As brilliant as this game plays, looks and feels, there are some technical issues I encountered throughout my game. As I spoke of before, combat is intense, and with many enemies on screen, the destructibility of the levels and barrages of enemy attacks as well as Jesse’s powers themselves, there were occasionally some pretty bad frame rate drops – and I was playing on the Xbox One X. Apparently these issues are much worse on both of the entry-level consoles, as well as the PS4, and with such epic lighting and graphics engine, and tons of effects and enemies on screen, it is almost no surprise that this does occasionally occur. It didn’t make the experience any less enjoyable, and it definitely didn’t make the game unplayable, but definitely worth mentioning in this review.
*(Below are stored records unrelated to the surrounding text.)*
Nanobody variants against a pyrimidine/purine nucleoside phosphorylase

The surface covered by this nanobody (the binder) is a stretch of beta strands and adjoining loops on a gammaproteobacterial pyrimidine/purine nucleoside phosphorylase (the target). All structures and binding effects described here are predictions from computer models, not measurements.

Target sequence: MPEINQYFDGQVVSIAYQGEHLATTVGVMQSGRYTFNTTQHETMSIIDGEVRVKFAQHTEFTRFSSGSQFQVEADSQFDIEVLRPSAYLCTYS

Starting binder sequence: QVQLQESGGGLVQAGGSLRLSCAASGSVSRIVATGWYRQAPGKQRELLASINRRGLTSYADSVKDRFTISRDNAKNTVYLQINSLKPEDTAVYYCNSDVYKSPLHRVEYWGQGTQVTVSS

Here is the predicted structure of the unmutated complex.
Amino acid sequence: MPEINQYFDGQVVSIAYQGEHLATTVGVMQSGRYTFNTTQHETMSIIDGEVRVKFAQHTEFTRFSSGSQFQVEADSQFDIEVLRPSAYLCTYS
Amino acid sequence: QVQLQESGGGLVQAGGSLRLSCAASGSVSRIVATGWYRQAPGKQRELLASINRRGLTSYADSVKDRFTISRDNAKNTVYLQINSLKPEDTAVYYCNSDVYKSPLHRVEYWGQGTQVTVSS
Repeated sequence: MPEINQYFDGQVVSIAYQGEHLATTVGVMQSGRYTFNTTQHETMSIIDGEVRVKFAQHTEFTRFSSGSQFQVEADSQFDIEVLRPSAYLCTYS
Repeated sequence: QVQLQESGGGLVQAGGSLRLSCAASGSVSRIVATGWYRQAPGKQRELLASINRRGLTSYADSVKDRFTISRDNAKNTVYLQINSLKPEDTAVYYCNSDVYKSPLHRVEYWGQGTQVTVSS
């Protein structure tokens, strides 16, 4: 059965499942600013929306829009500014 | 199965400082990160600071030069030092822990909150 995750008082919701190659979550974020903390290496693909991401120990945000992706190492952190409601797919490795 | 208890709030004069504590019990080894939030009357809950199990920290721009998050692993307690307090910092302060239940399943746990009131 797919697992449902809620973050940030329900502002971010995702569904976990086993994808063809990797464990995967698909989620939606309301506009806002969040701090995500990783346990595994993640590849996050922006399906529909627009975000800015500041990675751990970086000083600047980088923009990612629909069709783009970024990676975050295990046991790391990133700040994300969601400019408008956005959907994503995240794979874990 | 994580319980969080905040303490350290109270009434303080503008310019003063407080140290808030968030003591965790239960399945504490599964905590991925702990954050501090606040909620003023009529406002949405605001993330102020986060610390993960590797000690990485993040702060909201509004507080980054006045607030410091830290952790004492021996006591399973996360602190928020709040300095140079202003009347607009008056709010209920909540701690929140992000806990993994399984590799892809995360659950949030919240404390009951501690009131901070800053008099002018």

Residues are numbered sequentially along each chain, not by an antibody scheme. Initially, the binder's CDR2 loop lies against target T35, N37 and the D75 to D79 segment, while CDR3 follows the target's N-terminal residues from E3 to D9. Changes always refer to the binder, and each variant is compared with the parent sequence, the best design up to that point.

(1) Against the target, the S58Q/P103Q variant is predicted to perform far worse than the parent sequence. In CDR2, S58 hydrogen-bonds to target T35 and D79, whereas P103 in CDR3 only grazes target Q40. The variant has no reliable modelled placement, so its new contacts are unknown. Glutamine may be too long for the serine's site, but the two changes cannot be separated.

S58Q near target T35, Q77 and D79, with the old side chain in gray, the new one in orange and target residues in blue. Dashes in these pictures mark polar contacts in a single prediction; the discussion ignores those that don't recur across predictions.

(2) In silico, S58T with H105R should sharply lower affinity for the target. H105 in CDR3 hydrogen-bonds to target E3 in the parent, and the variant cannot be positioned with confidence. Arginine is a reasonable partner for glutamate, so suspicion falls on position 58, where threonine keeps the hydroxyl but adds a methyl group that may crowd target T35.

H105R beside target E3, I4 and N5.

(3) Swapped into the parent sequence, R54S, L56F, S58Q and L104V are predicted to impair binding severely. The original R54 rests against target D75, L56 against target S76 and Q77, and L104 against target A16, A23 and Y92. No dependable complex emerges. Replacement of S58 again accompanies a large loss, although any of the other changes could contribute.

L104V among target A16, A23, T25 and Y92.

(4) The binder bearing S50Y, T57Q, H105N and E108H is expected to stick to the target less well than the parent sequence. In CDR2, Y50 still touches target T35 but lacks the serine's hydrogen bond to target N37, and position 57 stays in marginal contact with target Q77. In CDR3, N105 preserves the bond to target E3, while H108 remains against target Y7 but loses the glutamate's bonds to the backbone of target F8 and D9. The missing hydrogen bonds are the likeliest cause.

What’s worse, however, is when pausing the game, or going into the inventory and missions screen, and then returning to the game, the game stutters massively for a couple of seconds, each and every time. I’m not sure what the cause of this is, but it can be frustrating when you’re leveling up, or even taking screenshots via the Xbox console, as it causes massive slow down when returning to the game.
Hopefully, these issues will be patched out, and Remedy is aware of the issues, and taking steps to rectify them, as well as an incredibly frustrating problem where the map does not appear on the screen when you push up on the d-pad. This is, to me, a bit more of a frustrating issue, as due to the nature of the game and the level design, and the necessity to use the map to traverse missions, as there is no guiding waypoint marker – which in my opinion is actually a great thing – having the map not appear on request can get very annoying.
Again, Remedy has stated this fix will come soon, but for early adopters, it seems like a pretty widespread issue and one that needs fixing as soon as possible.
Control is surreal. Control is dark. Control is oftentimes confusing. But thankfully Control is fun.
Remedy have really hit their stride with their latest title, and while it is published by somewhat of a smaller publisher, 505 Games, especially in comparison to Quantum Break’s funding coming from Microsoft, the developers have done an amazing job to bring a truly triple-A experience with some of the most impressive visual effects and level design I’ve seen for a while. Visually, this game sets some new standards on the PC version, if your hardware can handle it, with some incredibly impressive implementation of ray-tracing, but even on Xbox One X – the system I played on – the color, lighting, destructibility and overall graphical presentation were simply gorgeous.
Overall, despite the ending of the story not living up to some of the moments that carry the player there, Control is a brilliant title with much fun to be had, while experiencing a truly crazy yet intriguing and deep story, complemented deeply by fast and fun combat with stylish powers and cool weaponry, and simply incredible level design.